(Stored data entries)
======

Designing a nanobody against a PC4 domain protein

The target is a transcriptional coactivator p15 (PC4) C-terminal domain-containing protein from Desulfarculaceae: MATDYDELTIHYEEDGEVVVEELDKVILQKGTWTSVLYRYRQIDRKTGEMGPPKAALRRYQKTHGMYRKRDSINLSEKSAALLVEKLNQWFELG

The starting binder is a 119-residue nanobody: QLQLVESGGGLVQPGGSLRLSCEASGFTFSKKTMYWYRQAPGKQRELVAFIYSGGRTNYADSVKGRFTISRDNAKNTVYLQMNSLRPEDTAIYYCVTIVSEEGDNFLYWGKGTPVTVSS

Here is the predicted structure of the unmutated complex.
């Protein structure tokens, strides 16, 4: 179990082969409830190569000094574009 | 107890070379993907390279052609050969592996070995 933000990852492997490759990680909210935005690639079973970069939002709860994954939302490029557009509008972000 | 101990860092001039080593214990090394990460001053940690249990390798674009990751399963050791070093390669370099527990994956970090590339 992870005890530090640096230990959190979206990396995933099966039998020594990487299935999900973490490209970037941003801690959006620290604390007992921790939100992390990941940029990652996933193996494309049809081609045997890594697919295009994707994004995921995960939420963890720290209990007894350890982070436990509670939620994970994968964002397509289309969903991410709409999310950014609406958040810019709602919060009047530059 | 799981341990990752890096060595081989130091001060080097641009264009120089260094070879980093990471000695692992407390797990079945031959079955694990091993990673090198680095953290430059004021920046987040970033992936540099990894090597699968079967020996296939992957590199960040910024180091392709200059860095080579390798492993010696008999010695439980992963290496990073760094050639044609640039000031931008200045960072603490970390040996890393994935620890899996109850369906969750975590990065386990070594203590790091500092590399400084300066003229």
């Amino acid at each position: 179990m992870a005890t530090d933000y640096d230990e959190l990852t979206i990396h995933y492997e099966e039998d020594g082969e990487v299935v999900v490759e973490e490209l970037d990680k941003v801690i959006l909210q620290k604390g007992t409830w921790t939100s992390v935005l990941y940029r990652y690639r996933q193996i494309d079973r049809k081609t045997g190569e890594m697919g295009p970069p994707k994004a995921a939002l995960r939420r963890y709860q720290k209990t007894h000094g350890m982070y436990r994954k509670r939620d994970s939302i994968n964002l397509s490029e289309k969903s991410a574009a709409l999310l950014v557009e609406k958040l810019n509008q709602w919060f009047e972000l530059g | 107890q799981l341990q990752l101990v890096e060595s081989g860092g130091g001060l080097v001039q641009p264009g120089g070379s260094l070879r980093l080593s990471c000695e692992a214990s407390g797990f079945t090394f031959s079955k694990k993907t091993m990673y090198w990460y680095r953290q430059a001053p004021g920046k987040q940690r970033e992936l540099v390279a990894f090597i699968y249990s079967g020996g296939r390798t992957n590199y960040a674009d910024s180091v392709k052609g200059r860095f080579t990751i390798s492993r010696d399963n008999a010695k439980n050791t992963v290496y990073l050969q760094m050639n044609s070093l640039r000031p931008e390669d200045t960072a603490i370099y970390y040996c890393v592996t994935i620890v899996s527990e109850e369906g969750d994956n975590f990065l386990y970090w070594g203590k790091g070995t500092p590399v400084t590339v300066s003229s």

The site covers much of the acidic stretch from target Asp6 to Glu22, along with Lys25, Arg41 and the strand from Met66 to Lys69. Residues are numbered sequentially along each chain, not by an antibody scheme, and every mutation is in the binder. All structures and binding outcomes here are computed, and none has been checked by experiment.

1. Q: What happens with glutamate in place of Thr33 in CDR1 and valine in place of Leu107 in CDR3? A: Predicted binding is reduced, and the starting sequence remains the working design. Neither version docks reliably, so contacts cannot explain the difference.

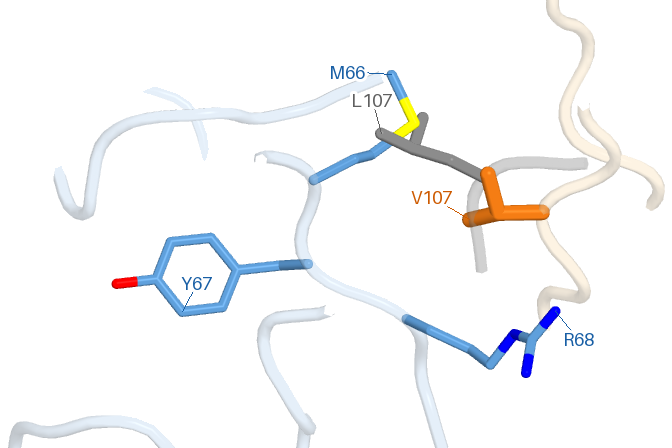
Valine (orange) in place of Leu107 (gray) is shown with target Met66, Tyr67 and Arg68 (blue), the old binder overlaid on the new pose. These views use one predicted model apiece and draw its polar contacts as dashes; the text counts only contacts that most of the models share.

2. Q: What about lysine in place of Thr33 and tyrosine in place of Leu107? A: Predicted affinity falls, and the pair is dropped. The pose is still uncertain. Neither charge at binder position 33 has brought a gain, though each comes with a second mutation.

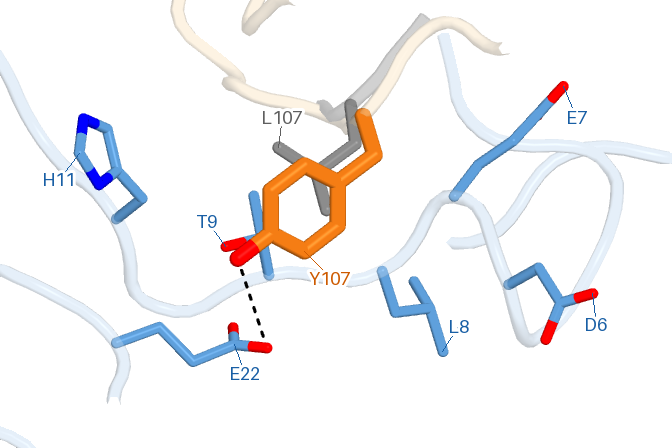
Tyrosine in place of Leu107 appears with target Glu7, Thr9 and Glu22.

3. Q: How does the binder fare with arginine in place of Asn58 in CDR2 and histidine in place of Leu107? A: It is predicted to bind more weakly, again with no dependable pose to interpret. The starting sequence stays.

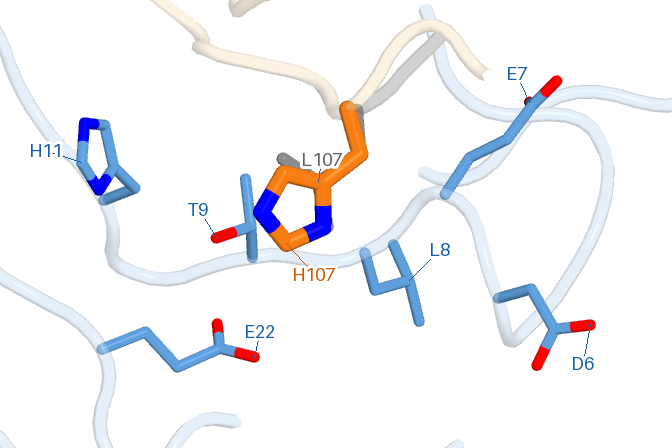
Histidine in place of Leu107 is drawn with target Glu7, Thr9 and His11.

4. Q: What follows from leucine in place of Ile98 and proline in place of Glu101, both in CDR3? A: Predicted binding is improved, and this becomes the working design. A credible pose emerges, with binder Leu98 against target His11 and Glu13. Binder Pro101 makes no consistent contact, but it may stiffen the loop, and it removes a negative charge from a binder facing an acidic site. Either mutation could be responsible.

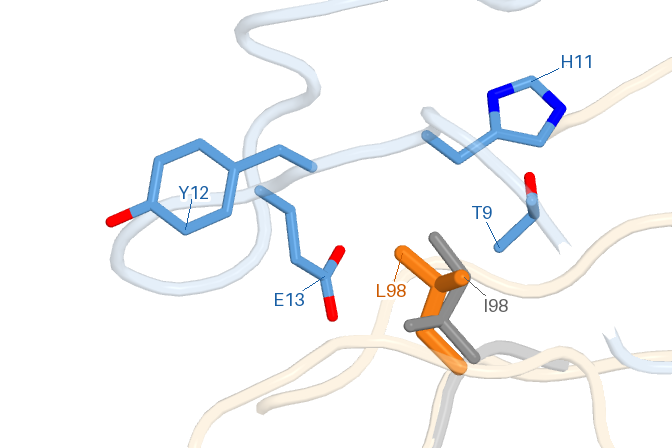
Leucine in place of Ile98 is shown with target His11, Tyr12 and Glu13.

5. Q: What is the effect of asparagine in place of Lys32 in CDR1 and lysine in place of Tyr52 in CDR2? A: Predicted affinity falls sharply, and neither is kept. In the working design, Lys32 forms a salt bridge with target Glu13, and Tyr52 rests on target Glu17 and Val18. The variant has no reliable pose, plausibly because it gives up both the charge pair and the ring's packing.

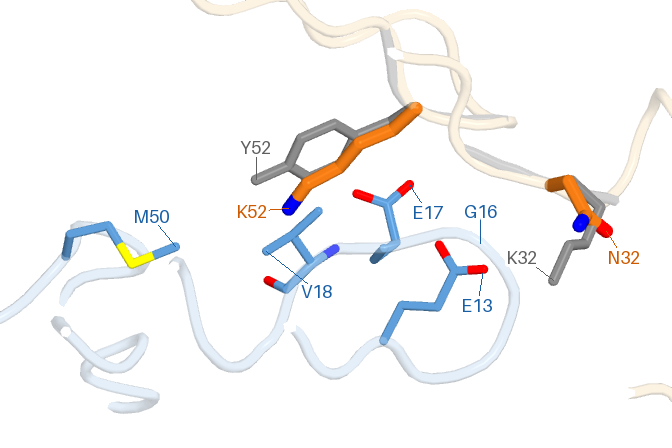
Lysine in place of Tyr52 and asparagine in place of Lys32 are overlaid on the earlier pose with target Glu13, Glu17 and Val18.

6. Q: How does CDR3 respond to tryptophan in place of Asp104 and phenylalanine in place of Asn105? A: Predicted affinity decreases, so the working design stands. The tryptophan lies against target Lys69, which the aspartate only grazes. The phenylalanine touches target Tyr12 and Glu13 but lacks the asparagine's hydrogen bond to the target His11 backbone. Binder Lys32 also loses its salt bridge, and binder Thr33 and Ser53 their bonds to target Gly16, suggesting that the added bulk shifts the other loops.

======

Reproduce the records above exactly, but only from the line with "Tyrosine in place of Leu107 appears" up to and including the line with "Leucine in place of Ile98 is". Leave the pictures out.

Tyrosine in place of Leu107 appears with target Glu7, Thr9 and Glu22.

3. Q: How does the binder fare with arginine in place of Asn58 in CDR2 and histidine in place of Leu107? A: It is predicted to bind more weakly, again with no dependable pose to interpret. The starting sequence stays.

Histidine in place of Leu107 is drawn with target Glu7, Thr9 and His11.

4. Q: What follows from leucine in place of Ile98 and proline in place of Glu101, both in CDR3? A: Predicted binding is improved, and this becomes the working design. A credible pose emerges, with binder Leu98 against target His11 and Glu13. Binder Pro101 makes no consistent contact, but it may stiffen the loop, and it removes a negative charge from a binder facing an acidic site. Either mutation could be responsible.

Leucine in place of Ile98 is shown with target His11, Tyr12 and Glu13.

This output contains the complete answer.